Defever knows plenty about foraging for sounds. He found several bits of his more distinctive recording equipment at flea markets. A wire recorder came in handy when capturing the fervor of a local gospel choir, making the session sound as if it took place in the 1930s. An old dictaphone was used to distort the ethereal vocals of Karen Oliver, making the playback scratchy and distant.
These snippets are sampled and then juxtaposed against swelling keyboard, twangy guitar riffs and Dub-influenced drum beats. The resulting tunes, found on His Name Is Alive’s new album Stars on E.S.P., are angelic and catchy while inverting standard pop paradigms.
Various melodic and lyrical influences also seep in from disparate parts of American culture.
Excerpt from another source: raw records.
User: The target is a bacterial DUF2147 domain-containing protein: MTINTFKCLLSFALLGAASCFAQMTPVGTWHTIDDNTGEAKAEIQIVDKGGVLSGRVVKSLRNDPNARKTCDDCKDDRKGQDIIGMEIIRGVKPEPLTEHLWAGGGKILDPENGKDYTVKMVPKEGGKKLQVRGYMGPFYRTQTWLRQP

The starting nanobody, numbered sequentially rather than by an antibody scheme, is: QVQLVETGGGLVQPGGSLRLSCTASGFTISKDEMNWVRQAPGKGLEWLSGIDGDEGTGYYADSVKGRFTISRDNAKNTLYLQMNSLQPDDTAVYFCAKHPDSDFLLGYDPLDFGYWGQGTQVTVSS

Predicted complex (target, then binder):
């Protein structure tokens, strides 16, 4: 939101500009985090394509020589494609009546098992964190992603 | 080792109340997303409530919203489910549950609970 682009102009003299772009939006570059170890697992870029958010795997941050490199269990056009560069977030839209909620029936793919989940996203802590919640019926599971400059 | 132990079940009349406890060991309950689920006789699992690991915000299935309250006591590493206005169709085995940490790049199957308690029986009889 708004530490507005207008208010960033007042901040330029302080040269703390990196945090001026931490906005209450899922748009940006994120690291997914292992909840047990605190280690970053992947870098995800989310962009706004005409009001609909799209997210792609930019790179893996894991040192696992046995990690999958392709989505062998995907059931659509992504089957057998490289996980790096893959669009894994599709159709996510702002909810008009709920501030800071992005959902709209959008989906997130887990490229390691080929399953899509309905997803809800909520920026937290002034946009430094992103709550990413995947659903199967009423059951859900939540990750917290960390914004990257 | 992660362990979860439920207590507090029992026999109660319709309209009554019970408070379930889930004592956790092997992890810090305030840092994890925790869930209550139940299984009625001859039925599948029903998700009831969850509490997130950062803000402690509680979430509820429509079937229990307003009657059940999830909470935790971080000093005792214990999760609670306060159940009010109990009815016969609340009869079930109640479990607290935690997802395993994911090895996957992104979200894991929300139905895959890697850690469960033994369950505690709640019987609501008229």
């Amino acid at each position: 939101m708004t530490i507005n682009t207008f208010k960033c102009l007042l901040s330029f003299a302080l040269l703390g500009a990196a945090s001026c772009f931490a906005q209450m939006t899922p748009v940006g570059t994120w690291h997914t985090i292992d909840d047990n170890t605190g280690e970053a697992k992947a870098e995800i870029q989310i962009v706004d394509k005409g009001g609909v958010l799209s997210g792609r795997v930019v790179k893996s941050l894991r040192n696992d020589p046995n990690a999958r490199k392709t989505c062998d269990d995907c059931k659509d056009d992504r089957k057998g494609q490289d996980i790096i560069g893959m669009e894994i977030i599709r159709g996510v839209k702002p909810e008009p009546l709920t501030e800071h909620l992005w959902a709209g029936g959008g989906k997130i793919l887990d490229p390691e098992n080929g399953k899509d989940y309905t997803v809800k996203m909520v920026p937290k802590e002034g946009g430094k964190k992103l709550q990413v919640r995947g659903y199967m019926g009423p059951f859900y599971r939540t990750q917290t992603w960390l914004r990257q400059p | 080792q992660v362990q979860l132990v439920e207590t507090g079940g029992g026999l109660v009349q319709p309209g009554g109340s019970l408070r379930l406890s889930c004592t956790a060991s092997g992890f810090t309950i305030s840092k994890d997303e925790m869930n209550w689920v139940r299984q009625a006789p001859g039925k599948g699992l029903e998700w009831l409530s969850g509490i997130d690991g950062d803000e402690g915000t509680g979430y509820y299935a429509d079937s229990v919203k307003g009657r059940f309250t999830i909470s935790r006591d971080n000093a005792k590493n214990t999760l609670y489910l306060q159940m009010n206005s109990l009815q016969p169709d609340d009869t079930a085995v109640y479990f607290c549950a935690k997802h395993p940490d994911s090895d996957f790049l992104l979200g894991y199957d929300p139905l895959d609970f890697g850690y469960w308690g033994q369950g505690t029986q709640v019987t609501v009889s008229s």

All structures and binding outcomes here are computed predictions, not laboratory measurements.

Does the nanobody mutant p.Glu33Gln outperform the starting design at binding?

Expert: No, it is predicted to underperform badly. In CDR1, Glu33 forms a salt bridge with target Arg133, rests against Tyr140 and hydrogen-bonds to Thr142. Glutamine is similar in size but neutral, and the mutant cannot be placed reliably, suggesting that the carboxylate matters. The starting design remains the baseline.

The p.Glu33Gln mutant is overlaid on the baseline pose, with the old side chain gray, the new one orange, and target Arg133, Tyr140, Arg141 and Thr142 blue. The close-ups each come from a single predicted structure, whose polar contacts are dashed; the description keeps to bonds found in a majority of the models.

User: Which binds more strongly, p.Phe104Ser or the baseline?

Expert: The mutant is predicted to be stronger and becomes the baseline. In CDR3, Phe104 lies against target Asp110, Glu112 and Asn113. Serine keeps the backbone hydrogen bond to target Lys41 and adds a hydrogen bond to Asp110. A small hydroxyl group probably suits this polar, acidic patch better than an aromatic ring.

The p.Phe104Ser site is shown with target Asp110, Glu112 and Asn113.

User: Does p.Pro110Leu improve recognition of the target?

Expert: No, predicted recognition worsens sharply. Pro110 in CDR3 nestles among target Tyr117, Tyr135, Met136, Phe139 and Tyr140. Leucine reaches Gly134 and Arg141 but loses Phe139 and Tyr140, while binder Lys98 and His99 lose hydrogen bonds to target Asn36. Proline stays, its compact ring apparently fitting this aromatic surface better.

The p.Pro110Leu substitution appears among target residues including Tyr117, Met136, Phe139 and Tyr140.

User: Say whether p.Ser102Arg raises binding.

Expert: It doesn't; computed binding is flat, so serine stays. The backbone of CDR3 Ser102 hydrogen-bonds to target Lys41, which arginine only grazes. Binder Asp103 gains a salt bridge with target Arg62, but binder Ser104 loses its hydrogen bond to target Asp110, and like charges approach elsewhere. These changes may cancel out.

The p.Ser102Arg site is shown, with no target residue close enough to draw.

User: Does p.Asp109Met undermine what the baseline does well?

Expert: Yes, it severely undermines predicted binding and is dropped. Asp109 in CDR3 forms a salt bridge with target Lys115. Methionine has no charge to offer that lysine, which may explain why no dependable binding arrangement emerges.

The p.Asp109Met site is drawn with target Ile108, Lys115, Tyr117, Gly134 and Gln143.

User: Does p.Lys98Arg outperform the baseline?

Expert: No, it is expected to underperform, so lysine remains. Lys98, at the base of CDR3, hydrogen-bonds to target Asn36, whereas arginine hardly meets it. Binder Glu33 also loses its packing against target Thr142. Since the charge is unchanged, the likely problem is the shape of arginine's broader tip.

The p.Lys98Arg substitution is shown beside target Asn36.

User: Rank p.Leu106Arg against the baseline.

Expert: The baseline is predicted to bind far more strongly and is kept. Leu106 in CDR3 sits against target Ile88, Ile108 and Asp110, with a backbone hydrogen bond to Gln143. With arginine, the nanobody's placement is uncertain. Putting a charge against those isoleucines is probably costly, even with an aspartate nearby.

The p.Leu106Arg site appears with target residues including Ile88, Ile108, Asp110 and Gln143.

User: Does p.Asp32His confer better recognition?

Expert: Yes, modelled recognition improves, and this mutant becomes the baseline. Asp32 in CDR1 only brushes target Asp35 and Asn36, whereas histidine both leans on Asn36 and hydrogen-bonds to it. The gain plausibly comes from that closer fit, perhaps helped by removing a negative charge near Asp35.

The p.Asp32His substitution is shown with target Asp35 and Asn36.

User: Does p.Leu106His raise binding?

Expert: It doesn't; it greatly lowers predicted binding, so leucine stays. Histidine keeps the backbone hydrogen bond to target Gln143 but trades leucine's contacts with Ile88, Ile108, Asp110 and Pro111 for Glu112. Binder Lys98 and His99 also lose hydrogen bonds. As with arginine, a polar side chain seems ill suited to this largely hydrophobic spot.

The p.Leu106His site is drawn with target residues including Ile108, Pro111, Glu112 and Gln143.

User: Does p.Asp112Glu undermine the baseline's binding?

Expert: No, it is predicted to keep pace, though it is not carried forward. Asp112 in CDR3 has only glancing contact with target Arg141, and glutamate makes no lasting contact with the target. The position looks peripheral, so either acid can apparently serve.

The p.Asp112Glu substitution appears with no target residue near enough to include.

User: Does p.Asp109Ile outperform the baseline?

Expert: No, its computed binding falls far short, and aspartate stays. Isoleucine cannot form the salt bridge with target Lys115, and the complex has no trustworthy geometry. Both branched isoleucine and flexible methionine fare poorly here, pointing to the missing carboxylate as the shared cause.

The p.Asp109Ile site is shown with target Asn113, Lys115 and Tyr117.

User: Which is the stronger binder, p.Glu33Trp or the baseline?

Before writing “Universal Frequencies,” Defever listened to the Beach Boys'”Good Vibrations” for one week straight.
“I thought the song needed a sequel,” he explains. “‘Good Vibrations’ is one of the first pop hits where you can actually hear the tape edits and I think that’s wonderful.” Whether one considers “Universal Frequencies” a tribute, remix or rip-off of “Good Vibrations,” it’s intriguing. Like Brian Wilson, Defever likes to splice tape to create startling transitions.
The words of “Famous Goodbye King” borrow elements from the protest songs of Sarah Ogan Gunning, who often sang about the plight of exploited coal miners. In the same song, Defever writes about a Mexican concert promoter’s letter, a romantic breakup and black lung disease.
“Black lung disease was very contagious,” explains the author, “when a husband fell ill with it, wives had to tell them that they could no longer sleep together and it was this feeling I wanted to portray.”
That sure isn’t a good vibration.
Live, His Name Is Alive will sound different than it does on record. There won’t be a sampler or tape loops, but a straightforward combination of guitar, bass, drums and organ.
“I think when you go see a band live and it sounds exactly like it did on record, you’re getting ripped off,” contends Defever. Whatever the music sounds like, you can bet it will have a mellow glow to it, calling up the California sunshine by way of Michigan.